Finding the limit of a recurrence relation? I have a sequence defined by the relation $$x_{n+1} = \alpha x_n + (1-\alpha)x_{n-1}$$ for $n\geq 1$, and I want to find the limit in terms of $\alpha , x_0,x_1$. I tried to do this by setting up a matrix equation, but that didn't work out, so I took a peek at the solution. It said that I first needed to realize that $x_n-x_{n-1} = (\alpha - 1)(x_n-x_{n-1})$. I've tried playing around with the initial relation algebraically, but I'm stuck as to how to get this second relation below.
Any pointers would be greatly appreciated!
 A: The characteristic equation is
$$r^2-\alpha r+(\alpha-1)=0,\qquad \Delta=\alpha^2-4\alpha+4=(\alpha-2)^2$$
and its roots are
$$r_{1}=\alpha-1\quad;\quad r_2=1$$
hence if $\alpha\ne2$:
$$x_n=a(\alpha-1)^n+b$$
and if $\alpha=2$:
$$x_n=an+b$$
and $a$ and $b$ are determined using $x_0$ and $x_1$.
A: Subtract $x_n$ from both sides, to get $$x_{n+1}-x_n=(\alpha-1)x_n+(1-\alpha)x_{n-1}$$
Then collect to get $$x_{n+1}-x_n=(\alpha-1)(x_n-x_{n-1})$$
It's not exactly the hint, the index is off by one.  However the conclusion is the same -- if $0< \alpha <1$, then the limit of $(\alpha-1)^n$ is zero.

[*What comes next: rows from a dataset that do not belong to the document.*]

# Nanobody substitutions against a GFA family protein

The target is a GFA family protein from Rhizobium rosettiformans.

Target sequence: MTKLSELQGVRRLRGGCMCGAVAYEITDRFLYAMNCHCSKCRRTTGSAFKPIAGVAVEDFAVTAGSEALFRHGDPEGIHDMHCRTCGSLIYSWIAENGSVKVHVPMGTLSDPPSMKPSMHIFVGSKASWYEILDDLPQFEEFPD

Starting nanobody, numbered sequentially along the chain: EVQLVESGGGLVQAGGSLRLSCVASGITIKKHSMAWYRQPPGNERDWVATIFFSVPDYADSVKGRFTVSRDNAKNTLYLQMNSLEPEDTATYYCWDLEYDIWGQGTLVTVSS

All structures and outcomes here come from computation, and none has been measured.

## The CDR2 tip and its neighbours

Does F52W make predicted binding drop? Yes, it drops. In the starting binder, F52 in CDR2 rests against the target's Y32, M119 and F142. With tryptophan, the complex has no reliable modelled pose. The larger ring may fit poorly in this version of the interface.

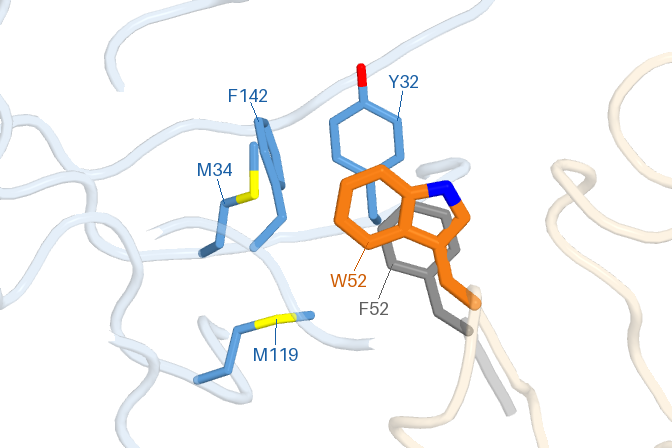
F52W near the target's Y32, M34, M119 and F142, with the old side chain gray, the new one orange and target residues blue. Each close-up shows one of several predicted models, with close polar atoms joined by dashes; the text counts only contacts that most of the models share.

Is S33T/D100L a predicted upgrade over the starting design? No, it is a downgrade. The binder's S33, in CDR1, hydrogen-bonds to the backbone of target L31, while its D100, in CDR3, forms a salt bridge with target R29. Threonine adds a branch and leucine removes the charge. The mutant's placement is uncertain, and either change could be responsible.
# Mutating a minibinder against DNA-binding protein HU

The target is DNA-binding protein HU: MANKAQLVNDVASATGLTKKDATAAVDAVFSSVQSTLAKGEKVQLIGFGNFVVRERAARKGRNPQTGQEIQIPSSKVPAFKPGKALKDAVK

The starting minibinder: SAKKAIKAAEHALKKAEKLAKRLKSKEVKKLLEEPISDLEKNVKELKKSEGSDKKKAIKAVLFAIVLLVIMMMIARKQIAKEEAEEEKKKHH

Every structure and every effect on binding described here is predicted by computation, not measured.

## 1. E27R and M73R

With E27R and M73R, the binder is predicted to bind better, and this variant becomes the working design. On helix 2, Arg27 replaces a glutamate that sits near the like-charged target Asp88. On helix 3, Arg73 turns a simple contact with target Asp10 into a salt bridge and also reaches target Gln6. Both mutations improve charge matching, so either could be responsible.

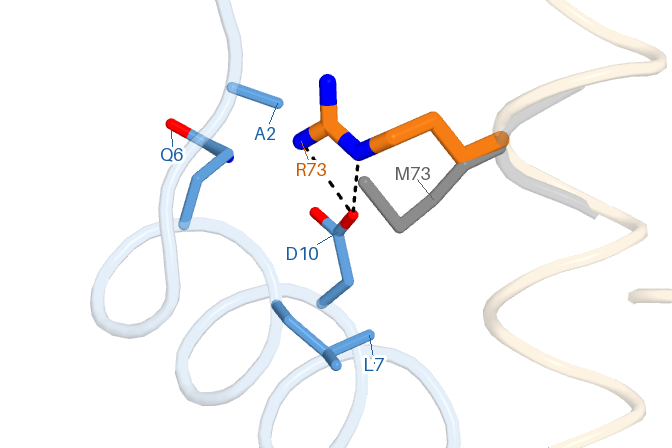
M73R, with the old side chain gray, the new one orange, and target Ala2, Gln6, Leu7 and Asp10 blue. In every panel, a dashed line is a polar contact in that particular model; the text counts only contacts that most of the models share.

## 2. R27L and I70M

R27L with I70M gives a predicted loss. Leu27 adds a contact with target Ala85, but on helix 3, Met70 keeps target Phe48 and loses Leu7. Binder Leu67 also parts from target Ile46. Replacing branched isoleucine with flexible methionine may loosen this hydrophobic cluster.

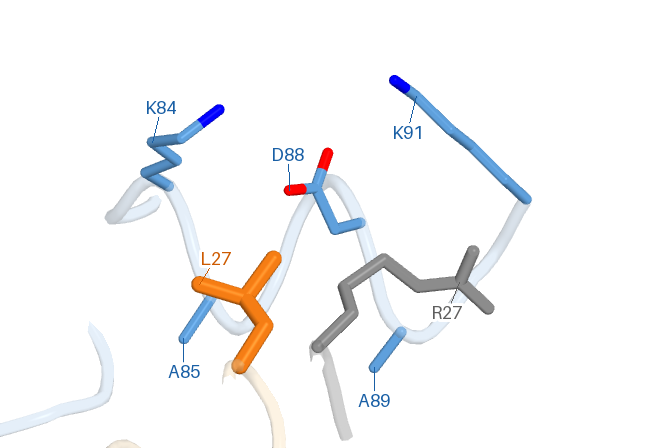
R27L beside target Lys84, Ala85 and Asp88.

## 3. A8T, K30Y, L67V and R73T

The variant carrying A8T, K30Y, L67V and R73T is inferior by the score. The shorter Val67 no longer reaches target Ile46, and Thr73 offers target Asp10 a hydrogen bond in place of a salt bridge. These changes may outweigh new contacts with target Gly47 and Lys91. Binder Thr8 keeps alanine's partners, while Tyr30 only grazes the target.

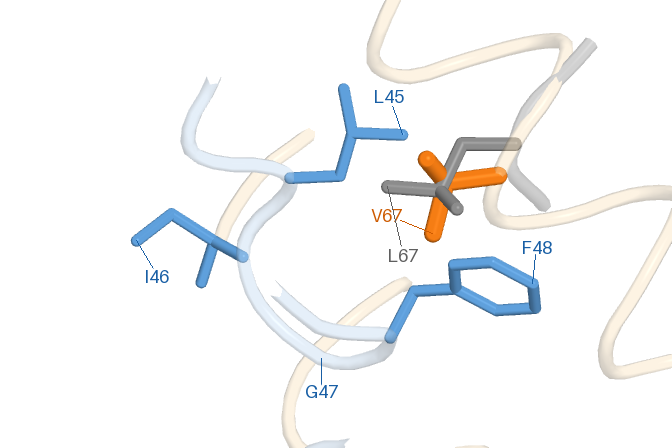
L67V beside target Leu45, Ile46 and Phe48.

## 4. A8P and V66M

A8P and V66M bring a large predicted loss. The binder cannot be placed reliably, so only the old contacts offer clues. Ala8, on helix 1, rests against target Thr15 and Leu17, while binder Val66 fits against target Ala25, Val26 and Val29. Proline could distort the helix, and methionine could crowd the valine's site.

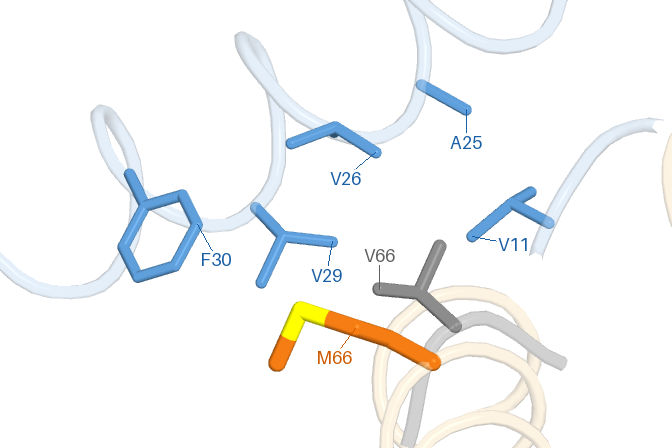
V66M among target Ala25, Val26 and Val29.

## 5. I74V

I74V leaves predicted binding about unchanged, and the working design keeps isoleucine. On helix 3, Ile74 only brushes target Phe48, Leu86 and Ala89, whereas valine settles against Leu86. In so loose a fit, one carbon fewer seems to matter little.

A: Use generating functions, no creativity involved... write:
$$
x_{n + 2} = \alpha x_{n + 1} + (1 - \alpha) x_n
$$
Define $X(z) = \sum_{n \ge 0} x_n z^n$, multiply the recurrence by $z^n$, add over $n \ge 0$, recognize some sums:
$$
\frac{X(z) - x_0 - x_1 z}{z^2}
  = \alpha \frac{X(z) - x_0}{z} + (1 - \alpha) X(z)
$$
Solve and write as partial fractions:
$$
X(z) = \frac{x_1 + (1 - \alpha) x_0}{2 - \alpha} \cdot \frac{1}{1 - z}
         - \frac{x_1 - x_0}{2 - \alpha} \cdot \frac{1}{1 + (1 - \alpha) z}
$$
This is just two geometric series:
$$
x_n
  = \frac{x_1 + (1 - \alpha) x_0}{2 - \alpha}
      - \frac{x_1 - x_0}{2 - \alpha} \cdot (-1)^n (1 - \alpha)^n
$$
As presumably $0 < \alpha < 1$, this tells you it converges and what the limit is.